Apply positive lessons learned to help you navigate your current challenges. Strategies and coping skills that helped you in the past may help once again. Remind yourself who or what helped you find strength before.

Nutrition
Plant-based foods may help stress management as well as other psychological conditions due to their positive influences on brain function and both physical and mental health (Baban & Morton, 2022). Consider eating more whole grains, legumes, fruits, and vegetables as part of your stress-coping strategy (Baban & Morton, 2022).

Exercise
Physical exercise and activity are critical to positive mental and physical health; physical activity and psychological stress are inversely related (Baban & Morton, 2022). Stress can impair efforts to participate in physical activities and exercise has a positive impact on stress management (Baban & Morton, 2022).

Sleep
Just like nutrition and exercise, above, stress and sleep have a reciprocal relationship: “Poor sleep can compound stress levels as sleep deprivation results in the human brain being more attuned to negativity” (Baban & Morton, 2022). Efforts to maintain good sleep hygiene in pursuit of good quality sleep will support all areas of your personal stress-management strategy (Baban & Morton, 2022).

Environment
Sensory stimulation from the environment significantly impacts our health (Rindfleisch, 2020). Light levels and colors affect mood, loud noises can elevate heart rate and blood pressure hours after exposure, excessive clutter can undermine concentration, and room temperature influences mood and productivity (Rindfleisch, 2020). A planned, purposeful design to living and work spaces can promote a calmer environment, less stress, healthier emotional states, better sleep, and increased comfort (Rindfleisch, 2020).

Seeking help
Increasing resiliency takes time and effort.

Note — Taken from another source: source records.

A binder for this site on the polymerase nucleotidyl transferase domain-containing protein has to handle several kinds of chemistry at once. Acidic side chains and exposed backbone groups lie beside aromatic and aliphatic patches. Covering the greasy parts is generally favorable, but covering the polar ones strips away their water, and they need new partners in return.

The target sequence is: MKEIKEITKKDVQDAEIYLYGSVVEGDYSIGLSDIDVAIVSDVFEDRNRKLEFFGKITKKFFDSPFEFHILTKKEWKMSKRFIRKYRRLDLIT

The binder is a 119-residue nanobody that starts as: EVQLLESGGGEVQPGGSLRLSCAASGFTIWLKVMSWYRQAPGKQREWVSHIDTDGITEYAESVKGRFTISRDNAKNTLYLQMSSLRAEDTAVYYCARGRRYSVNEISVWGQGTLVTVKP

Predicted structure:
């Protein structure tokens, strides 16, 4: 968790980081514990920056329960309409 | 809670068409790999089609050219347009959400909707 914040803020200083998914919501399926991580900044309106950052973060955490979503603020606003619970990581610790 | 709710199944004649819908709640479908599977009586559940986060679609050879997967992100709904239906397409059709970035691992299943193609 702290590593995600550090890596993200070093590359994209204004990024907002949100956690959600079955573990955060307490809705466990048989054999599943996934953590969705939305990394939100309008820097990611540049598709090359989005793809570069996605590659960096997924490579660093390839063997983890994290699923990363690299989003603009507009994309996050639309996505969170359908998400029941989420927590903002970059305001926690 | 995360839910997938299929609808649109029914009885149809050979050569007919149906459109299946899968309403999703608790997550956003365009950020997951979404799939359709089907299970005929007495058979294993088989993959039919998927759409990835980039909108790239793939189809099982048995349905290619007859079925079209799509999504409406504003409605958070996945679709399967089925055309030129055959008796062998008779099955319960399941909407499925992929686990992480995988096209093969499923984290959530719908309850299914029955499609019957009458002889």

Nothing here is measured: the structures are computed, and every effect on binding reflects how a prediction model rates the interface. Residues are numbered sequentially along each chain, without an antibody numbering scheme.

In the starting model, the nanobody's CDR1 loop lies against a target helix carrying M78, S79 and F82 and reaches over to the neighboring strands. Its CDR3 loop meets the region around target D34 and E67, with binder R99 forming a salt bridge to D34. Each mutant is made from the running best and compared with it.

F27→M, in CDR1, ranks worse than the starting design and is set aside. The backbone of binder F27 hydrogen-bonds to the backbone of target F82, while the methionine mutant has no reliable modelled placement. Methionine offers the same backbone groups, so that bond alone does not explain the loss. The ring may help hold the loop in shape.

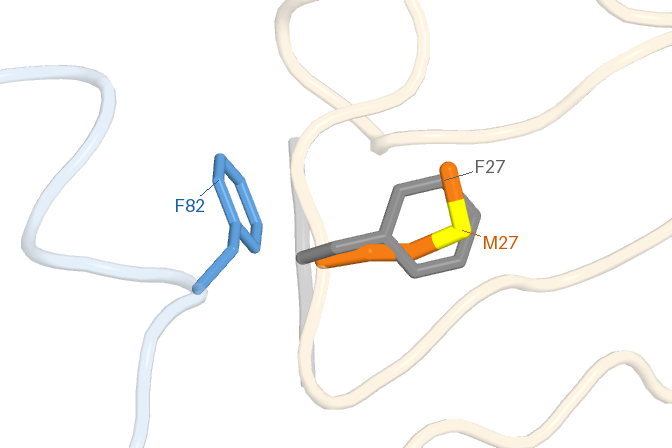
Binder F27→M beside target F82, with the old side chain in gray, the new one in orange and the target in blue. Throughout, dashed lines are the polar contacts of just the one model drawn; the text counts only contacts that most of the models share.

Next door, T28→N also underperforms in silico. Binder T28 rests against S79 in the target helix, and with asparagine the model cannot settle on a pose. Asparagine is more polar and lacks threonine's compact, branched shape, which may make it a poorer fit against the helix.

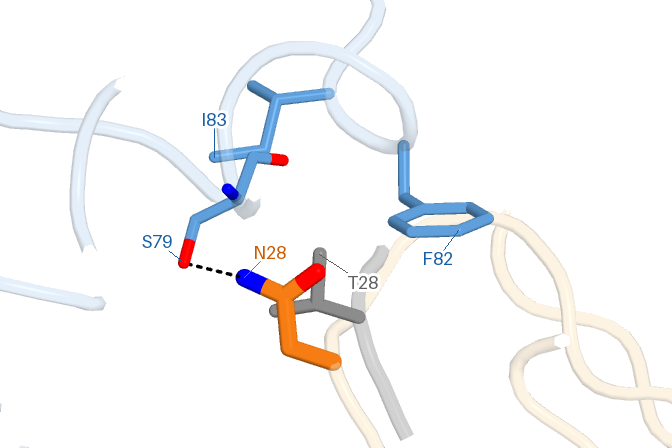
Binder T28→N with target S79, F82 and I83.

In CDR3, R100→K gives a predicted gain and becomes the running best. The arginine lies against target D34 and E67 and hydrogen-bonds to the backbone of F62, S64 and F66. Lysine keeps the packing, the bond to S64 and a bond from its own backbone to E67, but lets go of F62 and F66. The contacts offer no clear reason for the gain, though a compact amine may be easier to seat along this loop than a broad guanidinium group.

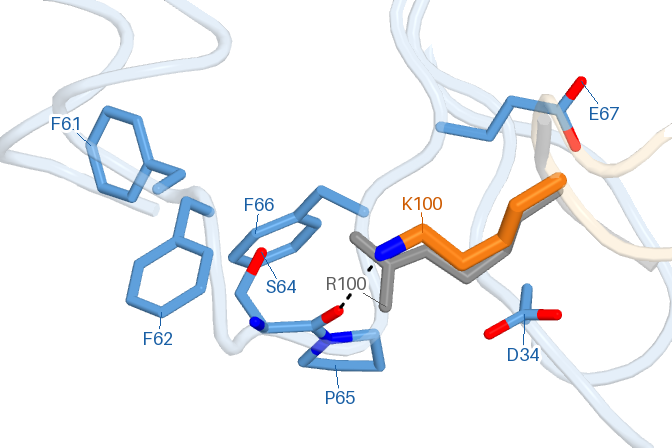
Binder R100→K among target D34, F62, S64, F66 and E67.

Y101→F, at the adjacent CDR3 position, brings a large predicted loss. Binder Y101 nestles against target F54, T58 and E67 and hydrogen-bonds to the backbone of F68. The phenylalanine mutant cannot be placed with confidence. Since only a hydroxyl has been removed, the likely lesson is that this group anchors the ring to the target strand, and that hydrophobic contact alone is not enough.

Many people we'll find success using strategies like the ones mentioned above alongside their own resources and tools. However, sometimes people get stuck or feel they do not know where to begin. Seeking assistance from a mental health professional can improve personal resiliency and mental health (APA, 2020; Mayo Foundation for Medical Education and Research, 2022).

Conclusion
Purposeful consideration of the many factors and influences that can either allow stress unfettered influence on you or that can mitigate the impact while also promoting greater capacity and personal resilience should lead you to a multi-modal strategy.

Note: All content provided on this page is for informational purposes only and should not be used as a substitute for advice from your health care provider.